» **Instructions for the task**
From the records, return each line that has the word "packing" in it.

» **Record set**

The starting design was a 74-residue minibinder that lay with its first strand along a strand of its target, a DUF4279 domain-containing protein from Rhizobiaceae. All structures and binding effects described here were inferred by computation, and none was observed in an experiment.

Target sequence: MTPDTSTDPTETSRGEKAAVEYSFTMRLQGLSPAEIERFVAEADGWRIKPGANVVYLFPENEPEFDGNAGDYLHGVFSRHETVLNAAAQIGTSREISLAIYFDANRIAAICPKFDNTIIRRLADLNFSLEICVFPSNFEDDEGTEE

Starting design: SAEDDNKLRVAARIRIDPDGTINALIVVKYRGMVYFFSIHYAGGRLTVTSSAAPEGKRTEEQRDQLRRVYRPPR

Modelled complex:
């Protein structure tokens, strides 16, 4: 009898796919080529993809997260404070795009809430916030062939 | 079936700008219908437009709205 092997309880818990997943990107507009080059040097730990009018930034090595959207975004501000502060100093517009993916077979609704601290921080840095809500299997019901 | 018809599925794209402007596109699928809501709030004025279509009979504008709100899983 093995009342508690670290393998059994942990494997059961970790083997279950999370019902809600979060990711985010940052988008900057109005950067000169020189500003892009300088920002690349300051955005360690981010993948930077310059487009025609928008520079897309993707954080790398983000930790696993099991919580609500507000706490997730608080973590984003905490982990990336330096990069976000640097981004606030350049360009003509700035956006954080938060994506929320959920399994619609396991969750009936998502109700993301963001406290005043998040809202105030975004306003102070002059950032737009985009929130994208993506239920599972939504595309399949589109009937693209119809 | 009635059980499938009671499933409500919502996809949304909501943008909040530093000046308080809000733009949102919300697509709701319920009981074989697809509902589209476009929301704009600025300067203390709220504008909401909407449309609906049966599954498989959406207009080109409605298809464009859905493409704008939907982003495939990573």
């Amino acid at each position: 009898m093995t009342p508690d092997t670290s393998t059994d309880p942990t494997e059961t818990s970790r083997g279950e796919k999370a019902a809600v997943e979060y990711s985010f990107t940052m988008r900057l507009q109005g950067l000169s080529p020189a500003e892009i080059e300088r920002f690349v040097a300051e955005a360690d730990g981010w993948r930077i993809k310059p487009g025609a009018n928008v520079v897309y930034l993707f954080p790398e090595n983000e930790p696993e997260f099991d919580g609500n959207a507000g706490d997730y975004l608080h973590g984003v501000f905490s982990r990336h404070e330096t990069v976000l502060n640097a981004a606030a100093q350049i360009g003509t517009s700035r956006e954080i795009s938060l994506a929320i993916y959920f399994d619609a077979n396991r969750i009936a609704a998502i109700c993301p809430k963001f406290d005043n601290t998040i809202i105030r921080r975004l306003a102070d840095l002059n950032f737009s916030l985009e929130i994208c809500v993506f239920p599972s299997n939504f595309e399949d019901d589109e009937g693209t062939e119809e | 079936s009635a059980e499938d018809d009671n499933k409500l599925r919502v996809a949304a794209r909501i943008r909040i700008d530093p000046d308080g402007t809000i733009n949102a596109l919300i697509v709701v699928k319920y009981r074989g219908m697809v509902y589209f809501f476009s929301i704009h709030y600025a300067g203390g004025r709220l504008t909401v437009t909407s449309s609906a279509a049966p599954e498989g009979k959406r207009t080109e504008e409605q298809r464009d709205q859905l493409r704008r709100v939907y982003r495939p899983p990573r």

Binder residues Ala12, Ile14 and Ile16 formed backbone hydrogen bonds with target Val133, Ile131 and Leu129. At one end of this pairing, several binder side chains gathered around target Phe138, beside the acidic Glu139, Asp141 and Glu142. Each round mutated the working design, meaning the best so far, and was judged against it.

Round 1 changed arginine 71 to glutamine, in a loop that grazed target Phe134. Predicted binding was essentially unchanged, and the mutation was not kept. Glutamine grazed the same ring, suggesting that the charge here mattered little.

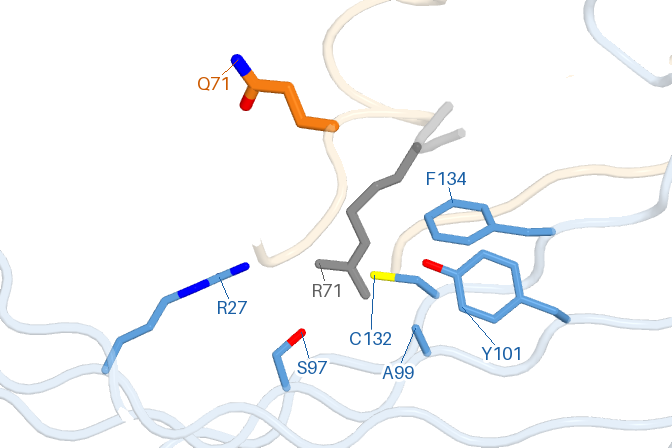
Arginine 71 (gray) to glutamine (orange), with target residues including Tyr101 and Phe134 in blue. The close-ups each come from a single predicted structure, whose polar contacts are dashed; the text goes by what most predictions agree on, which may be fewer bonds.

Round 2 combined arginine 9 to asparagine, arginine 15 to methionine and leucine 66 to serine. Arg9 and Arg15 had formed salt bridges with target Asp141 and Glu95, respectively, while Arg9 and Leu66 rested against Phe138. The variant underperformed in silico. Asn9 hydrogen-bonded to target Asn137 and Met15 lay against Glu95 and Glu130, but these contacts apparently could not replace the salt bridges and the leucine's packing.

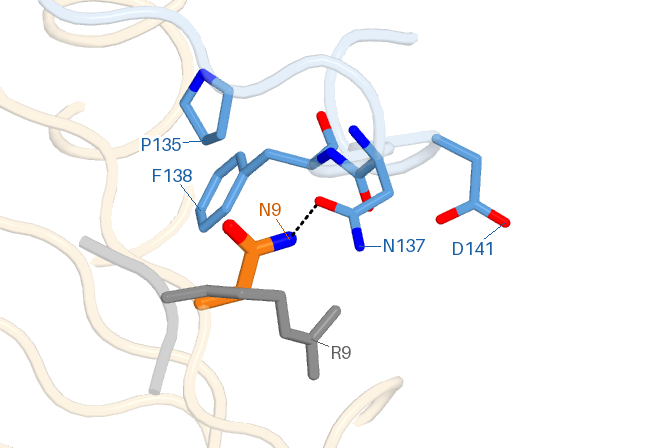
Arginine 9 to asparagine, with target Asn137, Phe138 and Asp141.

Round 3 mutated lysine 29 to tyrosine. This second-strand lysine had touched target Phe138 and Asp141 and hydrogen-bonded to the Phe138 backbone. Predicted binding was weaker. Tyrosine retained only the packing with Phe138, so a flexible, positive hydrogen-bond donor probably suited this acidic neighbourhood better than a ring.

» **Solution to the problem**
Round 2 combined arginine 9 to asparagine, arginine 15 to methionine and leucine 66 to serine. Arg9 and Arg15 had formed salt bridges with target Asp141 and Glu95, respectively, while Arg9 and Leu66 rested against Phe138. The variant underperformed in silico. Asn9 hydrogen-bonded to target Asn137 and Met15 lay against Glu95 and Glu130, but these contacts apparently could not replace the salt bridges and the leucine's packing.
Round 3 mutated lysine 29 to tyrosine. This second-strand lysine had touched target Phe138 and Asp141 and hydrogen-bonded to the Phe138 backbone. Predicted binding was weaker. Tyrosine retained only the packing with Phe138, so a flexible, positive hydrogen-bond donor probably suited this acidic neighbourhood better than a ring.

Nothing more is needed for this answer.